Of all the measures taken by Israel, by far the most contentious is the wall. There is no geographical sense to it, and by deviating significantly into the West Bank, it has trapped hundreds of thousands of Palestinians who have been forced out of their homes.

Work started on it in 2002, in response to the wave of suicide bombers attacking Israeli transport and shops in Jerusalem, Tel Aviv and Haifa. The International Court of Justice declared the barrier illegal and called on Israel to suspend construction. The government took no notice.

Settlers have crossed into the West Bank, pioneering defiance against the established population. Thousands of new communities have sprung up for Israelis, who have confiscated land from Palestinian farmers. While these remain, there is no hope of a lasting peace.

Unlike the local Palestinian population, Israeli citizens including settlers enjoy unimpeded freedom of movement within the West Bank and along its main roads.

During his weekend visit to the region, Gordon Brown demanded an end to suicide bombings and rocket attacks against Israel and for the Israelis to stop building work on the war.

“The wall here is graphic evidence of the urgent need for justice for the Palestinian people and an end to the occupation and the need for a viable Palestinian state.” He went on to call for an end to Israeli incursions into Palestinian territories.

“We want to see a freeze on settlements. Settlement expansion has made peace harder to achieve. It erodes trust, it heightens Palestinian suffering, it makes the compromises Israel will need to make for peace more difficult.”

Mr Brown added: “The violence must stop too. Terrorism is a major obstacle to Palestinian statehood and the efforts to ease movements and access restrictions must continue but there is a long way to go here too.”

Pledging an additional £30m of British aid, in addition to the 7.7billion euros promised by the European Union over the next three years, the Prime Minister said: “There is a will on the part of the international community, not just to do everything that we can to support the peace process, but to underpin that peace process with economic support for the Palestinian people.”

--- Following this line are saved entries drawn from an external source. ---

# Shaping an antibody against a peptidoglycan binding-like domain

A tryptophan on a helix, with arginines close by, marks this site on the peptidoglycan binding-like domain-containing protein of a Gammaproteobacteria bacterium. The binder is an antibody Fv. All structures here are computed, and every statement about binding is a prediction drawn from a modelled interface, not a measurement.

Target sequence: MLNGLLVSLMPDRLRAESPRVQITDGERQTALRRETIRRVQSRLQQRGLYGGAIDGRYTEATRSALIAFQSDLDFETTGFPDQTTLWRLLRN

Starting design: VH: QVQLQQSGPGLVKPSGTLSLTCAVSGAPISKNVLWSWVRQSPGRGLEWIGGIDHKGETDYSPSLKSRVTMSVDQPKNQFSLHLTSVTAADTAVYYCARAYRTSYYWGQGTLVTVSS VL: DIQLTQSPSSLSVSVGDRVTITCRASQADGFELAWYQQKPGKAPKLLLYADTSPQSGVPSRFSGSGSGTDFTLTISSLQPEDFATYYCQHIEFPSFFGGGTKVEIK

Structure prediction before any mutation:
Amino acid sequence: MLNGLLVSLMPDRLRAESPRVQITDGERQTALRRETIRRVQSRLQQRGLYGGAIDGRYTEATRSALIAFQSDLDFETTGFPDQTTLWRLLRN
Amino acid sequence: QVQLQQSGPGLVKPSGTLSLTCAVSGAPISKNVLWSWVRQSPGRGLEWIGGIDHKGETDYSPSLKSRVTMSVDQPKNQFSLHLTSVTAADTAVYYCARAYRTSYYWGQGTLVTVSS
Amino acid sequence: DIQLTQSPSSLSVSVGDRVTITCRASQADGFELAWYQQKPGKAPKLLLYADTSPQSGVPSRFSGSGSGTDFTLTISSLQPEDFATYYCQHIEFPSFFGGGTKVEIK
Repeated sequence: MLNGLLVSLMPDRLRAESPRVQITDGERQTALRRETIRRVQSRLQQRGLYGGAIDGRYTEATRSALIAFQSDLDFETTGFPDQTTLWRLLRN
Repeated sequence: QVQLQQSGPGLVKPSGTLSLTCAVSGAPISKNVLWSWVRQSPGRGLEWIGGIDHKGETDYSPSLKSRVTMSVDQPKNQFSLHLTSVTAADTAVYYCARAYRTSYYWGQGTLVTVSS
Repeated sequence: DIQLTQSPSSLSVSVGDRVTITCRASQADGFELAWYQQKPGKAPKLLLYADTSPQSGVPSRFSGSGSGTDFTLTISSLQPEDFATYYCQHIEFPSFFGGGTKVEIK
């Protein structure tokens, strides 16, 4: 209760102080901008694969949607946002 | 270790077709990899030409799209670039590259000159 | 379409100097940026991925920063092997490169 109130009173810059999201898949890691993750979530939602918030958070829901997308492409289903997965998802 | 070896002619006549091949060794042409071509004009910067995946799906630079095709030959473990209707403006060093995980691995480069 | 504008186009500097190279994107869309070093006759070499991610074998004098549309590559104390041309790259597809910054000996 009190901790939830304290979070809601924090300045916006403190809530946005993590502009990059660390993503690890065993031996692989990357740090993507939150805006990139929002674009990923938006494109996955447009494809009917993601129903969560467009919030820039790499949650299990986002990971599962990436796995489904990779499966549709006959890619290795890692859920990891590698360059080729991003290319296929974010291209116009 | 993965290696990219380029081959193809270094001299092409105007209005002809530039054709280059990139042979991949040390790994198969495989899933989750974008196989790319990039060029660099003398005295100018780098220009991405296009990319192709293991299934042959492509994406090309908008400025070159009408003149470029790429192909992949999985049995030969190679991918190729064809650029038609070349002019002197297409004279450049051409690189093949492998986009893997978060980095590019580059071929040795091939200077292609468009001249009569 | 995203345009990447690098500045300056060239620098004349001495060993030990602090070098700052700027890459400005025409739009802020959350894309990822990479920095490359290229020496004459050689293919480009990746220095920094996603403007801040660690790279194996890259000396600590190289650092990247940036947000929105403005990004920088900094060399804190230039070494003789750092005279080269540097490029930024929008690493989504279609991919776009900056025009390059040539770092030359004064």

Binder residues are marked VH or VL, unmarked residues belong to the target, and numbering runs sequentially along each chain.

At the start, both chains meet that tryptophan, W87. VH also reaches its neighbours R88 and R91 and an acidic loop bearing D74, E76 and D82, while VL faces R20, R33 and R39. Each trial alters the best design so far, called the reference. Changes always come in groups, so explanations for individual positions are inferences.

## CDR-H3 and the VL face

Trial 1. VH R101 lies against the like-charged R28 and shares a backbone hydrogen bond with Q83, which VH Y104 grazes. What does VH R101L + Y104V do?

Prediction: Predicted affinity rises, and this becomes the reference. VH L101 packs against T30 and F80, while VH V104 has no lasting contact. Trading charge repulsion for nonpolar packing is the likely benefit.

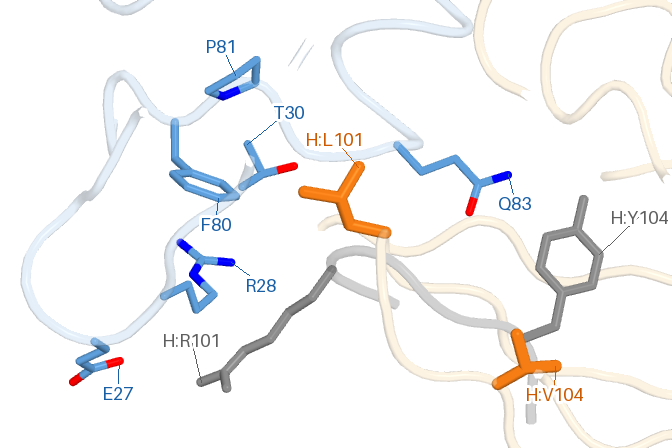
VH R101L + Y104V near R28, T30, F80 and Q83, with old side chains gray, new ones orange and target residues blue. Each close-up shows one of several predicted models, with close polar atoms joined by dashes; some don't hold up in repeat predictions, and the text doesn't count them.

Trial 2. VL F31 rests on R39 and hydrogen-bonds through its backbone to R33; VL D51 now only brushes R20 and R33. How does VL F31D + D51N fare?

After spending a week in the region, it's clear to me that the building of Israeli settlements in the West Bank is provocative and a hostile act.. Caging in the Palestinians and preventing them free movement around the West Bank is brutal.

But the Arab world has much to answer for.

It has allowed hundreds of thousands of Palestinians to live as refugees in unsanitary squalor for 60 years. Why has the billions of pounds raised from oil revenues not been given to help the Palestinian people? Or is the endgame to keep the Palestinians in a state of permanent hostility towards Israel?

Why is it left to the European Union collectively and EU states individually to bankroll reconstruction work?

And are Arab governments really surprised that a nation born out of Hitler's nightmare is untrusting when it has had to fend off attacks in 1949, 1967, and 1973 and now the Second Intifada.

GRAHAM DINES travelled to Jerusalem and the West Bank on a visit organised by the European Journalism Centre in Maastrict on behalf of the European Commission to study the EU's Neighbourhood policy in action.